### Exercise objective
What you return must match the records below exactly, apart from the omitted pictures.

Extracted records
-------------------------

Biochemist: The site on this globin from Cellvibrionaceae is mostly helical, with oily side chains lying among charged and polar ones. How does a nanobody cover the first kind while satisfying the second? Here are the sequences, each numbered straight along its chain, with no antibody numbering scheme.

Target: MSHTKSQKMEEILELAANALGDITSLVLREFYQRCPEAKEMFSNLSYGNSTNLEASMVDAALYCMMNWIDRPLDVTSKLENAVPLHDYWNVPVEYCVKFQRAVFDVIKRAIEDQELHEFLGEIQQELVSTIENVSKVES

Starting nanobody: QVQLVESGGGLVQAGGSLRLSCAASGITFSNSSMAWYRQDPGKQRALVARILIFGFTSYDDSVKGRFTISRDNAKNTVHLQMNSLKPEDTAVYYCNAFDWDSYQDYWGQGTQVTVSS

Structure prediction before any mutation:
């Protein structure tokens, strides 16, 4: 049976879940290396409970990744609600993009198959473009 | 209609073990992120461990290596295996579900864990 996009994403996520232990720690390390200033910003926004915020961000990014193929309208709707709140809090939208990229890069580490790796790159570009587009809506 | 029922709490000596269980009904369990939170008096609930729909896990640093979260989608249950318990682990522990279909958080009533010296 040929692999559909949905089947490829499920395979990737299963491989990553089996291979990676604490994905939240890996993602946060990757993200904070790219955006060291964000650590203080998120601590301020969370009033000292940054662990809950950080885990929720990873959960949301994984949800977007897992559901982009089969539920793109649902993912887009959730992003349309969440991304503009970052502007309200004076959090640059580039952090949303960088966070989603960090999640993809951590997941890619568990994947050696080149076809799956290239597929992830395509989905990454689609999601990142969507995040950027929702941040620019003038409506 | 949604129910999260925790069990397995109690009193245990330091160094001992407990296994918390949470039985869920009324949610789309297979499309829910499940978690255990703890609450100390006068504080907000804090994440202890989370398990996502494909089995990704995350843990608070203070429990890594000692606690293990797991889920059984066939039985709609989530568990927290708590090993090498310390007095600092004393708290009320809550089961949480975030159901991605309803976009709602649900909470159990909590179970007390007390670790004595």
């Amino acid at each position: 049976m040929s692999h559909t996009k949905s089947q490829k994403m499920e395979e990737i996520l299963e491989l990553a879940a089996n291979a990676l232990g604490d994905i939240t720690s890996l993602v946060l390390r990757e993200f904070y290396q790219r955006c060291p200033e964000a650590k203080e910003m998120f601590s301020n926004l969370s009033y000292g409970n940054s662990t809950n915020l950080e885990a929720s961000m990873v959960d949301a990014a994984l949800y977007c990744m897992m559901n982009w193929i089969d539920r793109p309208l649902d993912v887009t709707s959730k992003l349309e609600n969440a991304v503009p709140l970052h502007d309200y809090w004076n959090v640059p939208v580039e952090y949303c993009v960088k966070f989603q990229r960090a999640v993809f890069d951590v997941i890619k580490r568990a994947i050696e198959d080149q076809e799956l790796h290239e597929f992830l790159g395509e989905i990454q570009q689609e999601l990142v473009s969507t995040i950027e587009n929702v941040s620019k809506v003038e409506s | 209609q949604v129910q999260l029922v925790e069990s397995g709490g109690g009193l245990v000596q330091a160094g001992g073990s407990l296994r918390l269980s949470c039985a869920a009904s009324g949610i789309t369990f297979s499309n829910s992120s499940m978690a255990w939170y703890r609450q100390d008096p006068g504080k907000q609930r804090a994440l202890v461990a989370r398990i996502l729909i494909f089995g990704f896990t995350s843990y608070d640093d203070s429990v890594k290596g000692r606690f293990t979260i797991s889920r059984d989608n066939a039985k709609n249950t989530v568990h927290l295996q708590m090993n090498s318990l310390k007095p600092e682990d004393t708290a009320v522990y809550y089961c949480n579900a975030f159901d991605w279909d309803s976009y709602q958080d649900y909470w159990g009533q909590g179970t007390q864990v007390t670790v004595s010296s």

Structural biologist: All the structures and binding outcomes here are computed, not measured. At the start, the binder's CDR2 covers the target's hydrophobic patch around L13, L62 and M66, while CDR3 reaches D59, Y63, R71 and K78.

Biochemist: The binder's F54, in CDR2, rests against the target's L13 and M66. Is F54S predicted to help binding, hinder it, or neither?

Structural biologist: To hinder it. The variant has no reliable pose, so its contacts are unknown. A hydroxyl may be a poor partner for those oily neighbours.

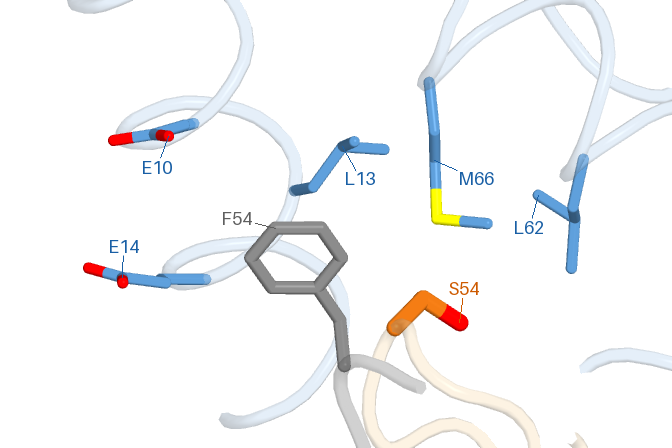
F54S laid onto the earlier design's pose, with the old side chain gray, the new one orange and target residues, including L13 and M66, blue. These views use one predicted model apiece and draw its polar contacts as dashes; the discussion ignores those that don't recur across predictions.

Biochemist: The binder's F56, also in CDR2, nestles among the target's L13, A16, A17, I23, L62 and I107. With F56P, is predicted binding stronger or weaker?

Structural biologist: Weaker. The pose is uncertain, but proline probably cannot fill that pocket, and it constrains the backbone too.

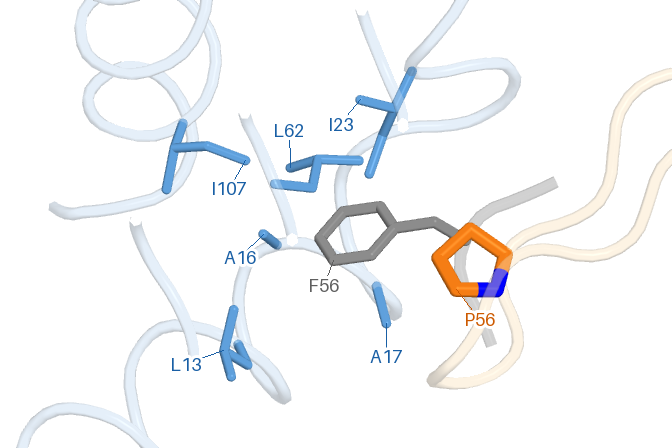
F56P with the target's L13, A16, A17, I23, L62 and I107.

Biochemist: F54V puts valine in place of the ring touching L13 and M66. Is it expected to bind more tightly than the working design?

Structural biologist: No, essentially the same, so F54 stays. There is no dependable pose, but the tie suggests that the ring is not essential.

-------------------------

### Response below
Biochemist: The site on this globin from Cellvibrionaceae is mostly helical, with oily side chains lying among charged and polar ones. How does a nanobody cover the first kind while satisfying the second? Here are the sequences, each numbered straight along its chain, with no antibody numbering scheme.

Target: MSHTKSQKMEEILELAANALGDITSLVLREFYQRCPEAKEMFSNLSYGNSTNLEASMVDAALYCMMNWIDRPLDVTSKLENAVPLHDYWNVPVEYCVKFQRAVFDVIKRAIEDQELHEFLGEIQQELVSTIENVSKVES

Starting nanobody: QVQLVESGGGLVQAGGSLRLSCAASGITFSNSSMAWYRQDPGKQRALVARILIFGFTSYDDSVKGRFTISRDNAKNTVHLQMNSLKPEDTAVYYCNAFDWDSYQDYWGQGTQVTVSS

Structure prediction before any mutation:
């Protein structure tokens, strides 16, 4: 049976879940290396409970990744609600993009198959473009 | 209609073990992120461990290596295996579900864990 996009994403996520232990720690390390200033910003926004915020961000990014193929309208709707709140809090939208990229890069580490790796790159570009587009809506 | 029922709490000596269980009904369990939170008096609930729909896990640093979260989608249950318990682990522990279909958080009533010296 040929692999559909949905089947490829499920395979990737299963491989990553089996291979990676604490994905939240890996993602946060990757993200904070790219955006060291964000650590203080998120601590301020969370009033000292940054662990809950950080885990929720990873959960949301994984949800977007897992559901982009089969539920793109649902993912887009959730992003349309969440991304503009970052502007309200004076959090640059580039952090949303960088966070989603960090999640993809951590997941890619568990994947050696080149076809799956290239597929992830395509989905990454689609999601990142969507995040950027929702941040620019003038409506 | 949604129910999260925790069990397995109690009193245990330091160094001992407990296994918390949470039985869920009324949610789309297979499309829910499940978690255990703890609450100390006068504080907000804090994440202890989370398990996502494909089995990704995350843990608070203070429990890594000692606690293990797991889920059984066939039985709609989530568990927290708590090993090498310390007095600092004393708290009320809550089961949480975030159901991605309803976009709602649900909470159990909590179970007390007390670790004595």
């Amino acid at each position: 049976m040929s692999h559909t996009k949905s089947q490829k994403m499920e395979e990737i996520l299963e491989l990553a879940a089996n291979a990676l232990g604490d994905i939240t720690s890996l993602v946060l390390r990757e993200f904070y290396q790219r955006c060291p200033e964000a650590k203080e910003m998120f601590s301020n926004l969370s009033y000292g409970n940054s662990t809950n915020l950080e885990a929720s961000m990873v959960d949301a990014a994984l949800y977007c990744m897992m559901n982009w193929i089969d539920r793109p309208l649902d993912v887009t709707s959730k992003l349309e609600n969440a991304v503009p709140l970052h502007d309200y809090w004076n959090v640059p939208v580039e952090y949303c993009v960088k966070f989603q990229r960090a999640v993809f890069d951590v997941i890619k580490r568990a994947i050696e198959d080149q076809e799956l790796h290239e597929f992830l790159g395509e989905i990454q570009q689609e999601l990142v473009s969507t995040i950027e587009n929702v941040s620019k809506v003038e409506s | 209609q949604v129910q999260l029922v925790e069990s397995g709490g109690g009193l245990v000596q330091a160094g001992g073990s407990l296994r918390l269980s949470c039985a869920a009904s009324g949610i789309t369990f297979s499309n829910s992120s499940m978690a255990w939170y703890r609450q100390d008096p006068g504080k907000q609930r804090a994440l202890v461990a989370r398990i996502l729909i494909f089995g990704f896990t995350s843990y608070d640093d203070s429990v890594k290596g000692r606690f293990t979260i797991s889920r059984d989608n066939a039985k709609n249950t989530v568990h927290l295996q708590m090993n090498s318990l310390k007095p600092e682990d004393t708290a009320v522990y809550y089961c949480n579900a975030f159901d991605w279909d309803s976009y709602q958080d649900y909470w159990g009533q909590g179970t007390q864990v007390t670790v004595s010296s």

Structural biologist: All the structures and binding outcomes here are computed, not measured. At the start, the binder's CDR2 covers the target's hydrophobic patch around L13, L62 and M66, while CDR3 reaches D59, Y63, R71 and K78.

Biochemist: The binder's F54, in CDR2, rests against the target's L13 and M66. Is F54S predicted to help binding, hinder it, or neither?

Structural biologist: To hinder it. The variant has no reliable pose, so its contacts are unknown. A hydroxyl may be a poor partner for those oily neighbours.

F54S laid onto the earlier design's pose, with the old side chain gray, the new one orange and target residues, including L13 and M66, blue. These views use one predicted model apiece and draw its polar contacts as dashes; the discussion ignores those that don't recur across predictions.

Biochemist: The binder's F56, also in CDR2, nestles among the target's L13, A16, A17, I23, L62 and I107. With F56P, is predicted binding stronger or weaker?

Structural biologist: Weaker. The pose is uncertain, but proline probably cannot fill that pocket, and it constrains the backbone too.

F56P with the target's L13, A16, A17, I23, L62 and I107.

Biochemist: F54V puts valine in place of the ring touching L13 and M66. Is it expected to bind more tightly than the working design?

Structural biologist: No, essentially the same, so F54 stays. There is no dependable pose, but the tie suggests that the ring is not essential.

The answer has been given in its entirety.